只要一有機會他就會毫不猶豫地暴起突襲斬殺這個大地精。
他雖然固執可是戰鬥的時候卻絕對不會教條。
從十數次生死交鋒的戰鬥中活下來的他深知,戰鬥可沒有卑劣的說法。如果能夠從背後直接一劍結果強敵, 又何必浴血正面拚殺。
而阿雷斯見此情形則是默契地配合著擺出了架勢,在精鋼小盾中盡量蘊上土屬性的鬥氣,吸引大地精的注意的同時充做正面的防禦。
以二對一,應該能夠獲勝。
但是這在當前情形下最為恰當的應對,卻在他們看到大地精的行動後就直接放棄了。
只見這個血氣俞加的厚重的大地精從腰間抽出握在手中後,就同樣迅速被血色霧氣浸染的一刀一斧兩把武器。

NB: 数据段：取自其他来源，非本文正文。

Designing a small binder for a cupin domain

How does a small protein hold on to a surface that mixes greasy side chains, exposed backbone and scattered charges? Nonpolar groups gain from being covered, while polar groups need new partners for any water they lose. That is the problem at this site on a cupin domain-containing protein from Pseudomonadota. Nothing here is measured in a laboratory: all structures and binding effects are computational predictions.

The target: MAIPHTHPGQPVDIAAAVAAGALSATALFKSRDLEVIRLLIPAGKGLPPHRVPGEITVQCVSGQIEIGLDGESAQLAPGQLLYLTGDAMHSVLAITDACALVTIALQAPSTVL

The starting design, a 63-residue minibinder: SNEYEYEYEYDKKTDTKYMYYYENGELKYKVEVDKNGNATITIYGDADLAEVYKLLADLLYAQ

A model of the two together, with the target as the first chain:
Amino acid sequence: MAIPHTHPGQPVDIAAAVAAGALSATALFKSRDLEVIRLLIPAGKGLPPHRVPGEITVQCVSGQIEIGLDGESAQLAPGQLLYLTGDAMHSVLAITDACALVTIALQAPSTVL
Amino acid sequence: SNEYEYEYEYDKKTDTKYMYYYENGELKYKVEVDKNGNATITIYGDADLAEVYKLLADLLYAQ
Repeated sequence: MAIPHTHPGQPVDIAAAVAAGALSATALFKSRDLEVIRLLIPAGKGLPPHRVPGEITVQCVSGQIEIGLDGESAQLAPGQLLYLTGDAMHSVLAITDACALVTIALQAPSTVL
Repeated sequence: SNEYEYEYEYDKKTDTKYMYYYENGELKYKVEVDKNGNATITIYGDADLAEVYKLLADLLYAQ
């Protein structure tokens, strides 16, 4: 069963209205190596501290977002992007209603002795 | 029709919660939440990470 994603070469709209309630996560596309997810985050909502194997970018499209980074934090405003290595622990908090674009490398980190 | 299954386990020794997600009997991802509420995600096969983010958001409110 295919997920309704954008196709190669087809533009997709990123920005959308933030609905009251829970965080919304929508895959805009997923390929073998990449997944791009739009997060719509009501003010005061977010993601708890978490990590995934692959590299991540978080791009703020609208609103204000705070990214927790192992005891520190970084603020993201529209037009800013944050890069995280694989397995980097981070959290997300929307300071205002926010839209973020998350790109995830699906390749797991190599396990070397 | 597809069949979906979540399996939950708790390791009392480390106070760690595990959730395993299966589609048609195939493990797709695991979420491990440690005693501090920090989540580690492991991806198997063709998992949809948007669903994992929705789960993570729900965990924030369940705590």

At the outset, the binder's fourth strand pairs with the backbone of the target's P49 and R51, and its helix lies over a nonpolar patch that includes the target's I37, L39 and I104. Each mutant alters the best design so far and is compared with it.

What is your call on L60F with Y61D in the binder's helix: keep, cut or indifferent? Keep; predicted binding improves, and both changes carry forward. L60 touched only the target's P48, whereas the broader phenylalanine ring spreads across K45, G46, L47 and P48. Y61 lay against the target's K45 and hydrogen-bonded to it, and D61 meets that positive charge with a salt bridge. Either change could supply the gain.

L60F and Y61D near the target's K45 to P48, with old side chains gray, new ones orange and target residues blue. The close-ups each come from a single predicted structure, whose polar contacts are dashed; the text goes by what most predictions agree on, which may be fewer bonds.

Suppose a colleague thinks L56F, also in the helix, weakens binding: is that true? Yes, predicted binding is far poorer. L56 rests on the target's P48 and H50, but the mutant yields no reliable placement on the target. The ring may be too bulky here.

阿雷斯覺得對面的這個大地精是在彰顯什麽叫“凡爾賽”。
這竟然是兩把秘銀武器。
阿雷斯瞬間就不淡定了,這是個什麽樣的世界啊!一個如地鼠般在地下挖洞的地精族群竟然有兩個熊地精就不說什麽了。
畢竟只要種群個體數量夠多就會出現變異這並不稀奇。
而大地精作為族群領袖是一定會從小地精們中成長起來一個的,就如同獸群總會誕生一個王獸一樣屬於世界深層規則運行的結果。
但是你這個規則弄出來一個帶外掛的我就算了,現在似乎看我在這荒野之上活得有點舒服了,給自己又塞過來一個明顯是開外掛又氪了金買了“屠龍”的地下鄰居過來算是怎麽回事。
早知道有這麽個氪金**在下邊自己就直接把井填上就好了,還把對方約出來幹什麽。
但是沒有別的辦法。
自己約的架,哪怕是含著淚也要打完。
嗯!
這是真正的生死鬥。
和順著網絡過來的摳腳大叔沒什麽關系。